Architecture 1 implements a fixed, externally orchestrated committee. Four role-specialized instances of Qwen3-8B, all in non-thinking mode, run in a deterministic five-stage pipeline: coordinator plan, researcher, analyst, critic, coordinator synthesis.
The coordinator converts the raw task into a structured plan at the start: restated problem, success criteria, risks, and a research brief. At the end it receives the research handoff, analyst draft, and critic feedback, then decides what evidence survives and how to synthesize the final response.
The researcher acquires and organizes evidence from the task context, passages, answer choices, and metadata. In tool-enabled settings it can use retrieval or search. The other roles only see its structured handoff.
The analyst produces the first complete candidate answer from the plan and research handoff. The draft is provisional and goes to the critic, not straight to the user.
The critic reviews the draft against the evidence and success criteria. It flags unsupported claims, missing steps, weak assumptions, and format issues. It does not replace the analyst. It applies adversarial pressure before the coordinator ships.
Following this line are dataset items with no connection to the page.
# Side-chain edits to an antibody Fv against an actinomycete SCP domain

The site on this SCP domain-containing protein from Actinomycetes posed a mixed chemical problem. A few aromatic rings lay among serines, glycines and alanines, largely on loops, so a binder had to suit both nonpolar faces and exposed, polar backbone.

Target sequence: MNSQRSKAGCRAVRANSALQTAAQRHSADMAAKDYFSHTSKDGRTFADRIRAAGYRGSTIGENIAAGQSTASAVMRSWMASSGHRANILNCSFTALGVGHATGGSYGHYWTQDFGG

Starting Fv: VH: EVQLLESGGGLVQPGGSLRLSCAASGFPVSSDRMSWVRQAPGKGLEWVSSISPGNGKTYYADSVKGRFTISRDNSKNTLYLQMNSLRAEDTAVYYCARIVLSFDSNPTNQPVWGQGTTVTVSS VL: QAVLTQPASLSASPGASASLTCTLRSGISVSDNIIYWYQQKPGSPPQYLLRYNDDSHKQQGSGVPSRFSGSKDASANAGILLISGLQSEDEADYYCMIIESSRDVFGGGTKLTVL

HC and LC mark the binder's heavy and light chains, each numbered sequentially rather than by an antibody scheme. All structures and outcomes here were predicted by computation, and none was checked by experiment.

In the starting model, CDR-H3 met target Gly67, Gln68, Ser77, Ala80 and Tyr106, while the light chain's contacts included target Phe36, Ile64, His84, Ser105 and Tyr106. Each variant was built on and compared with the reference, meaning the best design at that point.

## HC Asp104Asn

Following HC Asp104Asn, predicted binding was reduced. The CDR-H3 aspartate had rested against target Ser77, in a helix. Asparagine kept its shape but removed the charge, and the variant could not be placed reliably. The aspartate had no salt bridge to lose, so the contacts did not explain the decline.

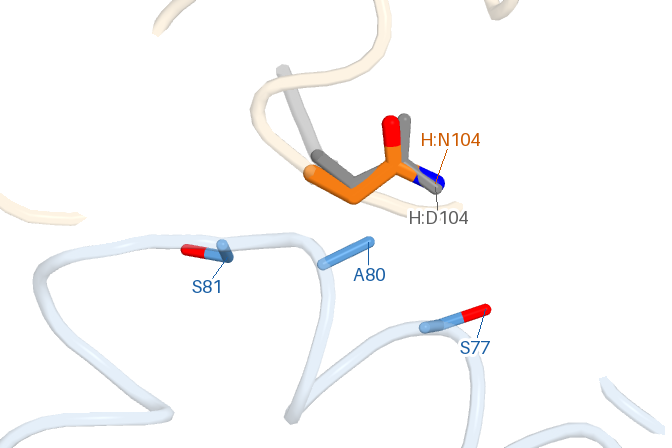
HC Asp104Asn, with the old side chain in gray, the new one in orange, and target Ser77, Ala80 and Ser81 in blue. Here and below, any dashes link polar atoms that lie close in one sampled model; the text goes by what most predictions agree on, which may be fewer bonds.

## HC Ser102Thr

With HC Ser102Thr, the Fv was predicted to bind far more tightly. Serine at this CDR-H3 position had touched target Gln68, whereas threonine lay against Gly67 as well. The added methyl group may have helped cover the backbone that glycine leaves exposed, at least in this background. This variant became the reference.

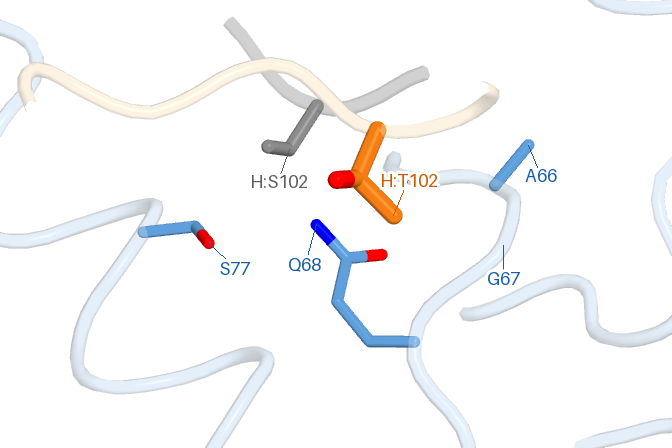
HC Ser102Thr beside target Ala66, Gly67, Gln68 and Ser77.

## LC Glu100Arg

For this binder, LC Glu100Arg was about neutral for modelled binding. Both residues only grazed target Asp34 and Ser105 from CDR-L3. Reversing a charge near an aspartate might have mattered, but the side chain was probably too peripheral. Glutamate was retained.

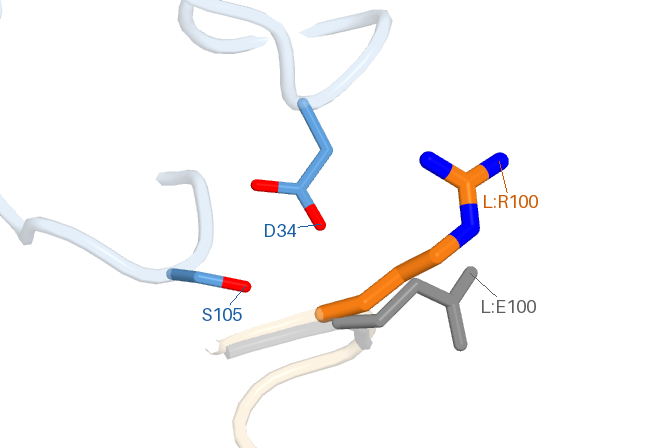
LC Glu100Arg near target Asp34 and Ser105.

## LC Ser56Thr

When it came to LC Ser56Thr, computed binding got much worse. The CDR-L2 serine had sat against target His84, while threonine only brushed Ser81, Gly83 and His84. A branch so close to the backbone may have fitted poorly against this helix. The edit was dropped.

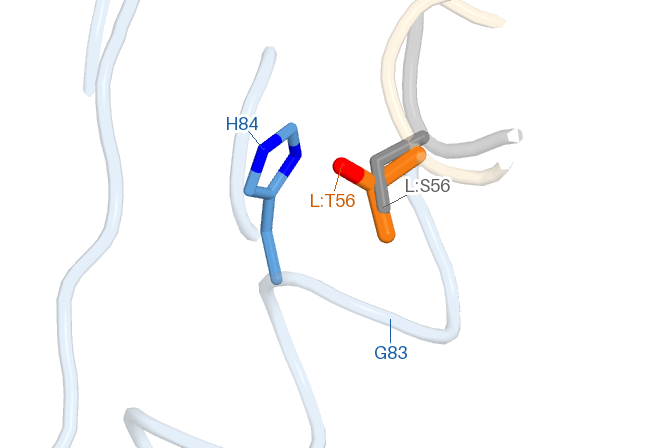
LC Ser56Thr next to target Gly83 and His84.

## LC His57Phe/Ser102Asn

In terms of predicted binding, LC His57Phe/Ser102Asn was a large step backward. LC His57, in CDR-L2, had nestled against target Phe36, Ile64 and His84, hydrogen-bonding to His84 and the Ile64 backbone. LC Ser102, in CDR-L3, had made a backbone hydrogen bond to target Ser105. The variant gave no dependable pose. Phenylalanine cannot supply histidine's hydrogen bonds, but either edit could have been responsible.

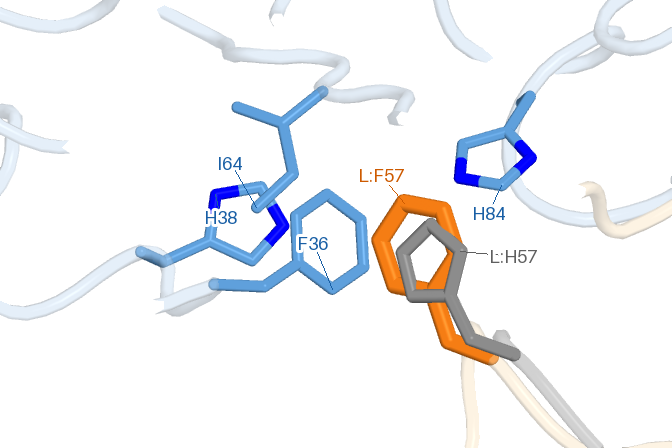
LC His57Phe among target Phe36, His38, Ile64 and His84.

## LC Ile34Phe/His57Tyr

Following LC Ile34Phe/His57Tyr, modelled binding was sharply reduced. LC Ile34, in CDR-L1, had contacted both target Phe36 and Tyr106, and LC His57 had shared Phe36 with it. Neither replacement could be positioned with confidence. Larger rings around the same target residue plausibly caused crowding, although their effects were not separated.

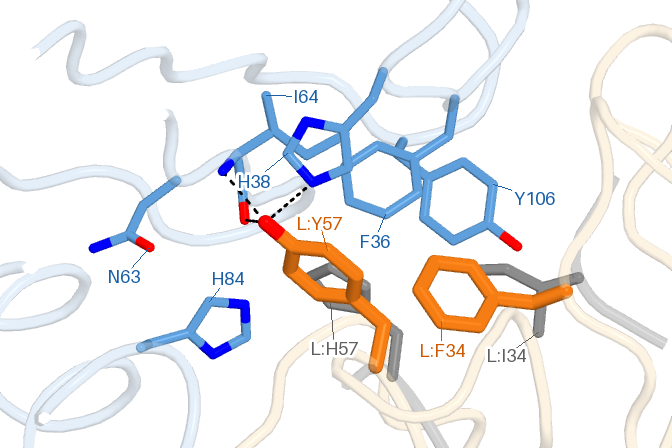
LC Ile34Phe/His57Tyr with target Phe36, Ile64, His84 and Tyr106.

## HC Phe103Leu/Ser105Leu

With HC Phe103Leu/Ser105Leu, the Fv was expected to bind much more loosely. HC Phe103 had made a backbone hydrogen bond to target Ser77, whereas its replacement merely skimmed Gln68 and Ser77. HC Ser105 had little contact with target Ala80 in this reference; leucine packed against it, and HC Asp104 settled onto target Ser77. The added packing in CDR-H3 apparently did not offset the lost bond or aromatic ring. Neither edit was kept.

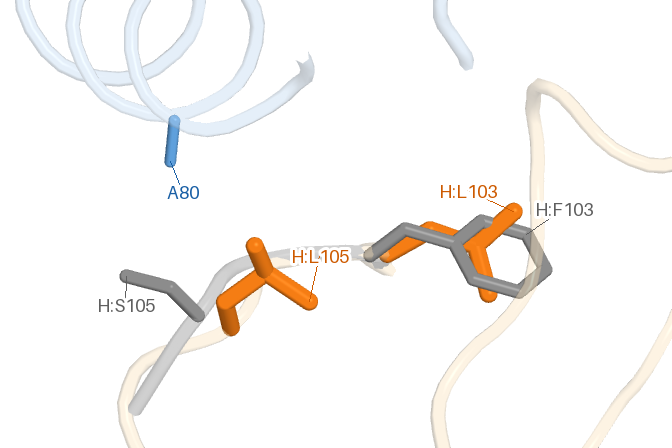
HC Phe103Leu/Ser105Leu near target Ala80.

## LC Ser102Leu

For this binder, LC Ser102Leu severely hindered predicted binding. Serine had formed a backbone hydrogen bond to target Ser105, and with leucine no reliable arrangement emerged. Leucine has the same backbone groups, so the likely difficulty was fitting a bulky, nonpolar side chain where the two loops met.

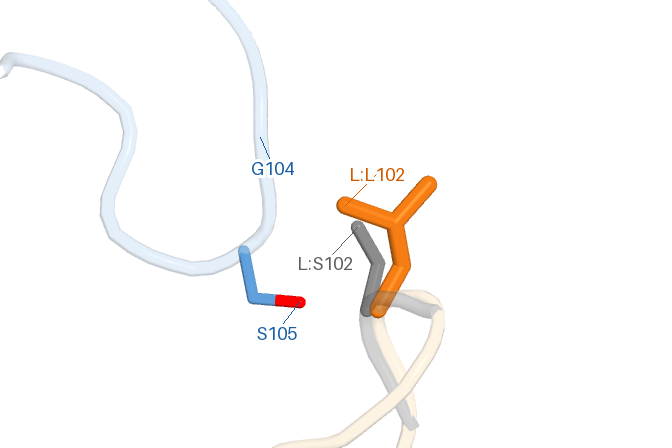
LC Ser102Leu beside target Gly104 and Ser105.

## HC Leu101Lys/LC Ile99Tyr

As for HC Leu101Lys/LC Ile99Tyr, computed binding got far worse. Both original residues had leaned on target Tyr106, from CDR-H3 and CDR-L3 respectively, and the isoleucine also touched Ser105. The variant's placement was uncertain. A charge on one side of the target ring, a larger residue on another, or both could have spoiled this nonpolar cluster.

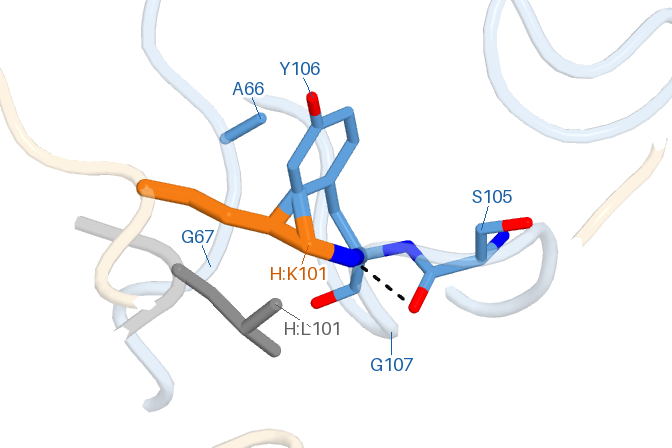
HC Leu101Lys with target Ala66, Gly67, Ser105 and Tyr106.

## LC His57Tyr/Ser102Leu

Specialization is fully externalized in inference-time topology. Every role is a distinct model instance with its own system prompt, reasoning trajectory, and communication boundary. That gives the clearest role separation and the highest inference cost: repeated prefills, repeated context transmission, redundant decoding across agents.
Results
HotpotQA · 75 examples · Qwen3-8B-AWQ
| System | Done | EM | F1 | sec/task | Calls | Tokens |
|---|---|---|---|---|---|---|
| Arch 1 committee (non-thinking) | 73/75 | 38.36% | 57.74% | 150.04 | 365 | 1.54M |
| Single-shot | 75/75 | 0.00% | 1.62% | 23.06 | 75 | 175K |
Head-to-head F1: committee wins on 68 tasks, single-shot on 4, tie on 1. The committee used roughly 8.8× the tokens, 6.5× the latency, and 5× the model calls. The gain is real. So is the bill.
GPQA Diamond · 198 examples · Qwen3-8B
| System | Done | Acc. | Full-set | sec/task | Calls | Tokens |
|---|---|---|---|---|---|---|
| Arch 1 committee (non-thinking) | 163/198 | 51.53% | 42.42% | 383.16 | 815 | 3.36M |
| Qwen3-8B non-thinking ref. | N/A | 39.30% | N/A | N/A | N/A | N/A |
| Qwen3-8B thinking ref. | N/A | 62.00% | N/A | N/A | N/A | N/A |
On the harder benchmark, the non-thinking committee clears the non-thinking reference but sits below the thinking reference. Same tradeoff: more accuracy on structured reasoning, paid for in calls, tokens, and wall clock.
Korg2.4 is not trying to clone Grok. It is trying to ablate what black-box multi-agent behavior actually requires. Architecture 1 proves that explicit coordination can move a small model far on multi-hop QA, even when single-shot collapses. Architecture 2 might recover some of that gain at lower inference cost. Architecture 3 is the destination: bake the committee into the weights so you stop paying for five passes on every query.
I did not get there. Architecture 3 needs post-training, not just prompting, and an honest run at that looks like roughly $20K in compute I do not have sitting around. So this project stops at the inference-time baseline: measure what explicit coordination buys you, document the cost, and leave a clean target for the version that actually internalizes it.